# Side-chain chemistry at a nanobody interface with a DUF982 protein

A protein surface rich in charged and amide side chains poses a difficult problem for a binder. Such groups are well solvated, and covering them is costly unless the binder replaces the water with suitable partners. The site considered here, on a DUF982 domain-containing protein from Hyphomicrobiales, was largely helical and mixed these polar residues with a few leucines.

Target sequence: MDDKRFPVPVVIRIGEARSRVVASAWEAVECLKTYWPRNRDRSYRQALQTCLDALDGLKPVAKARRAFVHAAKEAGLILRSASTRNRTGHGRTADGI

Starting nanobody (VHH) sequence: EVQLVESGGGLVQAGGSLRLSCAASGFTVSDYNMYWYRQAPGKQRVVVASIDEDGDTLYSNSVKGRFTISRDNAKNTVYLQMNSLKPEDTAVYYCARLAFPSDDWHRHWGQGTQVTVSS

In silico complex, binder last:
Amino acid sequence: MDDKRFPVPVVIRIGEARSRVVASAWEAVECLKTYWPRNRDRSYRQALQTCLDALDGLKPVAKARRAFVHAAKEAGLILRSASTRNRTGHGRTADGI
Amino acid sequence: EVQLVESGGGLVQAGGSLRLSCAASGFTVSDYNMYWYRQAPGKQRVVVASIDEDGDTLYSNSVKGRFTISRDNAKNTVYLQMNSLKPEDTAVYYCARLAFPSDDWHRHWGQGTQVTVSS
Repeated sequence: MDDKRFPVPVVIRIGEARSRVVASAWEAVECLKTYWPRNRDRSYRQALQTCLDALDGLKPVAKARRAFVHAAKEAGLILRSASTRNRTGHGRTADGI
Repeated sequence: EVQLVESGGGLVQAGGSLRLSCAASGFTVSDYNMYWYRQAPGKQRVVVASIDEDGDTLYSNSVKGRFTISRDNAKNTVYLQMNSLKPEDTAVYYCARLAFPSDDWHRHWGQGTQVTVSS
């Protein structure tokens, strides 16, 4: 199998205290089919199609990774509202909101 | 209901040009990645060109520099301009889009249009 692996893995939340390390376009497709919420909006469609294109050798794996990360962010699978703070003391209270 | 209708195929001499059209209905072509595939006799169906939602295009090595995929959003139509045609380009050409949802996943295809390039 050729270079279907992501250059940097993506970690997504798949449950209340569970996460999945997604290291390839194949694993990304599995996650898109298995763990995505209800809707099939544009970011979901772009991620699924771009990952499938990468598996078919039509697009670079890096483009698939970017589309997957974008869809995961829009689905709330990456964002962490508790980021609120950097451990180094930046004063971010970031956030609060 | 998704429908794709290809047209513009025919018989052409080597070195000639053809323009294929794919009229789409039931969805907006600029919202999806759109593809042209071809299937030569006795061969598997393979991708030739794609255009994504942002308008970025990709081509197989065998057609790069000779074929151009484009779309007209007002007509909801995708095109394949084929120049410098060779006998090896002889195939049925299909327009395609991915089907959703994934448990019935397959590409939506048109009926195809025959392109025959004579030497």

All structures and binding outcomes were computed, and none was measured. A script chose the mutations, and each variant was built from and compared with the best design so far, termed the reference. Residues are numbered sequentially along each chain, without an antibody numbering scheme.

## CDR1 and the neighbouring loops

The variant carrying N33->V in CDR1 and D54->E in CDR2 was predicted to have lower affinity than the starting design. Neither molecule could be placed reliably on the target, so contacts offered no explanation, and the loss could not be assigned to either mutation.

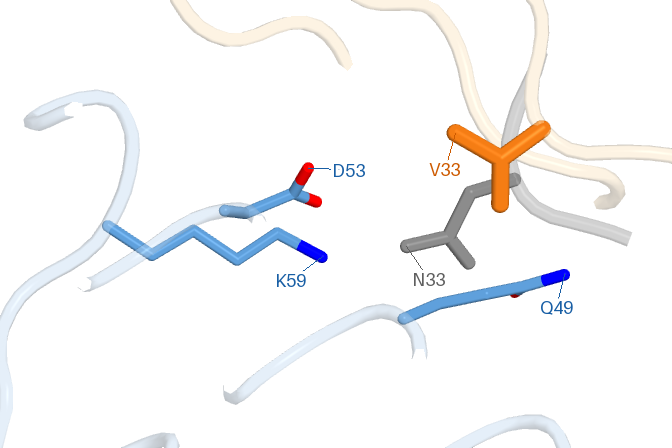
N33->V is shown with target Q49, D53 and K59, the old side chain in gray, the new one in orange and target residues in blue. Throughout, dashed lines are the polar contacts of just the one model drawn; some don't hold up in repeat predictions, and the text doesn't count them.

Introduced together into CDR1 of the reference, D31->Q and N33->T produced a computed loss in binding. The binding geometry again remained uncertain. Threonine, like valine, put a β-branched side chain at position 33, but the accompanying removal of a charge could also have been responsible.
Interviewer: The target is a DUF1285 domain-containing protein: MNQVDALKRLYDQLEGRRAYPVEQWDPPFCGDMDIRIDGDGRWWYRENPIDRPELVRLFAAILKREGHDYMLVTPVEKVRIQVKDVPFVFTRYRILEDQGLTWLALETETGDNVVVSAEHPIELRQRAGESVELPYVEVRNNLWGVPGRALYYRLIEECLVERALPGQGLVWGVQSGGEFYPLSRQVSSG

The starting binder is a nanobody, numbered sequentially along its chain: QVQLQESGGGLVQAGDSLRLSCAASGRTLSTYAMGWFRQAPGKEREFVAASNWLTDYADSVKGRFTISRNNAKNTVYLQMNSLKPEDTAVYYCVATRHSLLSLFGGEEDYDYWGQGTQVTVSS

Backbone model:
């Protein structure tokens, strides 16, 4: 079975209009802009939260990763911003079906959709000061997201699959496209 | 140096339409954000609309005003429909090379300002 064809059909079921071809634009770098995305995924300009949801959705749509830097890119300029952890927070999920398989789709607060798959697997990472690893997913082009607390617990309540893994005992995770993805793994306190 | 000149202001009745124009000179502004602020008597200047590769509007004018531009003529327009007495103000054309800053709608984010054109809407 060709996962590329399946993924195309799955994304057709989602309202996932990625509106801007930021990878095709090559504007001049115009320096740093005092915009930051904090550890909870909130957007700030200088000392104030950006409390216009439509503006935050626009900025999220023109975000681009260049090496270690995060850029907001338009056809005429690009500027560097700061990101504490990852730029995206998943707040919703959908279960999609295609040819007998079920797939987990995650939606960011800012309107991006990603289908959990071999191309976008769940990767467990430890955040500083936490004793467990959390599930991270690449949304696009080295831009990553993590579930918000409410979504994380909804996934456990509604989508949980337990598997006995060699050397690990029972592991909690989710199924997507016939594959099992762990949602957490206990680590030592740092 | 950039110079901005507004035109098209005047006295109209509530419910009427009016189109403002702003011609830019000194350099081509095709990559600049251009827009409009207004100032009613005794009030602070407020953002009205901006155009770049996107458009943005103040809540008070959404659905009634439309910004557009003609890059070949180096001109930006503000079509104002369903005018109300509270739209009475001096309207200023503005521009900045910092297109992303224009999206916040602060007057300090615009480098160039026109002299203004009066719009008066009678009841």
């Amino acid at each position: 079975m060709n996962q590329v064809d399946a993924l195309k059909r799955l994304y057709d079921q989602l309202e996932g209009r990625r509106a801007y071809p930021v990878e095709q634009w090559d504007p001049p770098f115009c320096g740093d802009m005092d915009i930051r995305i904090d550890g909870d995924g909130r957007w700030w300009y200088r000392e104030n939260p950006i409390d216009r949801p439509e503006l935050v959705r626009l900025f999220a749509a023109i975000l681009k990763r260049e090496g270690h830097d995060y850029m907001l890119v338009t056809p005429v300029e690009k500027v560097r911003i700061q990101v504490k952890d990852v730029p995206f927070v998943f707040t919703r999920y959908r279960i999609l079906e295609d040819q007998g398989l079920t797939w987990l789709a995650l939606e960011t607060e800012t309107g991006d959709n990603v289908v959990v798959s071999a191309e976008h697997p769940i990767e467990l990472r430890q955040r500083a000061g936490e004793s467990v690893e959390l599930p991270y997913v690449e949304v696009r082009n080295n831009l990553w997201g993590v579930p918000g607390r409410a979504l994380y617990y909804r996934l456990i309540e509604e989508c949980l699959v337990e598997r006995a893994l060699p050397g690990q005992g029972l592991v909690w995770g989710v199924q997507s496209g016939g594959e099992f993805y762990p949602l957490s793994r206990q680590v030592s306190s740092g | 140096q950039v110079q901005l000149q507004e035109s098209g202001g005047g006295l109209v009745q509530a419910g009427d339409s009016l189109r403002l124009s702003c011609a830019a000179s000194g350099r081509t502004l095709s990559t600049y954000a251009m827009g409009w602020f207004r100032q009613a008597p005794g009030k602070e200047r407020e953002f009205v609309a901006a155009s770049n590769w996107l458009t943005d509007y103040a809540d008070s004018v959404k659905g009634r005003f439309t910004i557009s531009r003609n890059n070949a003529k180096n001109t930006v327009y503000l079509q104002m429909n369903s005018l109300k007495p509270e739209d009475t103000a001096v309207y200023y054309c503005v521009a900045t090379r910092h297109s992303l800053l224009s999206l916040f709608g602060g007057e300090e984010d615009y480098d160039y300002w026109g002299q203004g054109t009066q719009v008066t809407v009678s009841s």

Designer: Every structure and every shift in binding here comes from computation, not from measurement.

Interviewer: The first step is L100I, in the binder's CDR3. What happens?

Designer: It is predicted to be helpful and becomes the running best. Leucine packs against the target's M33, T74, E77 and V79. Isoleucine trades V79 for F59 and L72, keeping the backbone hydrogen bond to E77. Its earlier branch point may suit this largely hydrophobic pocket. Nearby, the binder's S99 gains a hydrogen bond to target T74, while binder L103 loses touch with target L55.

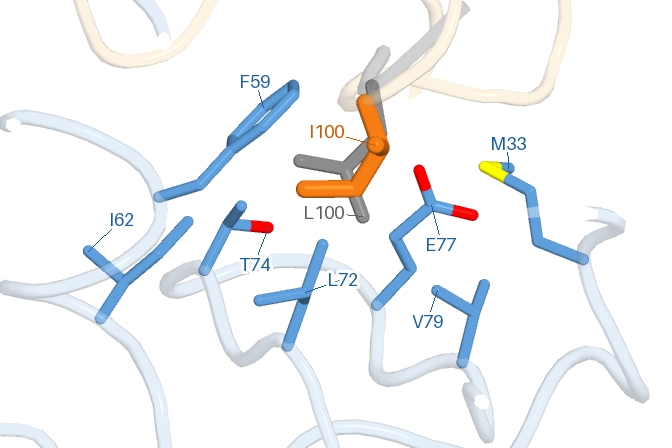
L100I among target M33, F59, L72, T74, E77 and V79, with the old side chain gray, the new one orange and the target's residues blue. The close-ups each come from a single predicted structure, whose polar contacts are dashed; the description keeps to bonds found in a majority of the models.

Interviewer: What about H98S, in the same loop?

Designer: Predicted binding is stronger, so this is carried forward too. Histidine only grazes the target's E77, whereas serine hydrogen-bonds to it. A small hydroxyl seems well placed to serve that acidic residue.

********************

Exercise goal = Where a line of the entries contains the word "Repeated", copy that line.

Answer to this exercise =
Repeated sequence: MDDKRFPVPVVIRIGEARSRVVASAWEAVECLKTYWPRNRDRSYRQALQTCLDALDGLKPVAKARRAFVHAAKEAGLILRSASTRNRTGHGRTADGI
Repeated sequence: EVQLVESGGGLVQAGGSLRLSCAASGFTVSDYNMYWYRQAPGKQRVVVASIDEDGDTLYSNSVKGRFTISRDNAKNTVYLQMNSLKPEDTAVYYCARLAFPSDDWHRHWGQGTQVTVSS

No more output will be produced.